Work instruction: Look through the lines below and extract each one that contains "mutation".

__________

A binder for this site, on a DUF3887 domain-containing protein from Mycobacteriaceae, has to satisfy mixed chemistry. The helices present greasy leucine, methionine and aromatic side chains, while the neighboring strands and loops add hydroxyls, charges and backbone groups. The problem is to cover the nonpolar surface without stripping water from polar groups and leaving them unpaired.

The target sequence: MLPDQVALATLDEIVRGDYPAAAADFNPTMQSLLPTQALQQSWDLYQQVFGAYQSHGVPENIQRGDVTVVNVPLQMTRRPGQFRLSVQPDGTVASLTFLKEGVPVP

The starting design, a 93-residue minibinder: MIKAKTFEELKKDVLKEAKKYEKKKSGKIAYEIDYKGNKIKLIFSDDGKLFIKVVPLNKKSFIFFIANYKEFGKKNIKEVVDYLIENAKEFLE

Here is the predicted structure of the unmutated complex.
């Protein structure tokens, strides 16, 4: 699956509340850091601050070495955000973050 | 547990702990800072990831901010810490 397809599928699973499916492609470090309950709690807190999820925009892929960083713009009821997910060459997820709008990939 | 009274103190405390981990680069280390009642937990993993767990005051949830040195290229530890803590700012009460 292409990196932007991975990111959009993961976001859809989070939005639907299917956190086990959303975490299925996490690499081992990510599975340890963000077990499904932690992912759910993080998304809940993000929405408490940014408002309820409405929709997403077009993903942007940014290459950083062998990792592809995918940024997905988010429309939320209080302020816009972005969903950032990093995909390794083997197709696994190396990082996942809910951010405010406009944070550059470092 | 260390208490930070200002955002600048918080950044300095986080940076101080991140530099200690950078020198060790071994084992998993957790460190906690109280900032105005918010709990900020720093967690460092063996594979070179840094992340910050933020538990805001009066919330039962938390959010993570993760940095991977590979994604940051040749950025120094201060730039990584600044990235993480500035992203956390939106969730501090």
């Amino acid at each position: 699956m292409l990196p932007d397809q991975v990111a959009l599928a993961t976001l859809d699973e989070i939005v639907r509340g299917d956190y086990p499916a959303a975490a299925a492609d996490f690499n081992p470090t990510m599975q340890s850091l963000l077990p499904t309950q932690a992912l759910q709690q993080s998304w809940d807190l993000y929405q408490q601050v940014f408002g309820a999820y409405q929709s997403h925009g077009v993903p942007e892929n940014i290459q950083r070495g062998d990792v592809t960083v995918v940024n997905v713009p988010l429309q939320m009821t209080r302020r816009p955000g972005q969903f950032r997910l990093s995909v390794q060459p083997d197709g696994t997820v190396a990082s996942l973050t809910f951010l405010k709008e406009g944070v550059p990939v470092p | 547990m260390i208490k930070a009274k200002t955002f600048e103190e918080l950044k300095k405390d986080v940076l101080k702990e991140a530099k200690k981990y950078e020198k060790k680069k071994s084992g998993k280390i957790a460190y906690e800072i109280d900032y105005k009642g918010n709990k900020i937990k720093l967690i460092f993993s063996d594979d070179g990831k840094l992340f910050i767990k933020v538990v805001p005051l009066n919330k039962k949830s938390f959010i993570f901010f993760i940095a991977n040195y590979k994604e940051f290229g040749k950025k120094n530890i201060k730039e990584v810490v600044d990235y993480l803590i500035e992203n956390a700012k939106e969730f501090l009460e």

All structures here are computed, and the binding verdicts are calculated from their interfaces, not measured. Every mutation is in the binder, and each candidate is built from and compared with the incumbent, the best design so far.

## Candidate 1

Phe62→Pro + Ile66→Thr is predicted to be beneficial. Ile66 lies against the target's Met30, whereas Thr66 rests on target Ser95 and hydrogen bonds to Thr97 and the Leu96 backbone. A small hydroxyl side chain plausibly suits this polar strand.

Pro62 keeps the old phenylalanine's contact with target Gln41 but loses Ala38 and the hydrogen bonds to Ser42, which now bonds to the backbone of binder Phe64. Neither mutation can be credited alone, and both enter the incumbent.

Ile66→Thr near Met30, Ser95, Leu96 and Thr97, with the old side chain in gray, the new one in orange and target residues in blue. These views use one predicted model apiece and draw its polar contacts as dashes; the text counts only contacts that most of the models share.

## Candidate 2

__________

Result for this task:
All structures here are computed, and the binding verdicts are calculated from their interfaces, not measured. Every mutation is in the binder, and each candidate is built from and compared with the incumbent, the best design so far.
Pro62 keeps the old phenylalanine's contact with target Gln41 but loses Ala38 and the hydrogen bonds to Ser42, which now bonds to the backbone of binder Phe64. Neither mutation can be credited alone, and both enter the incumbent.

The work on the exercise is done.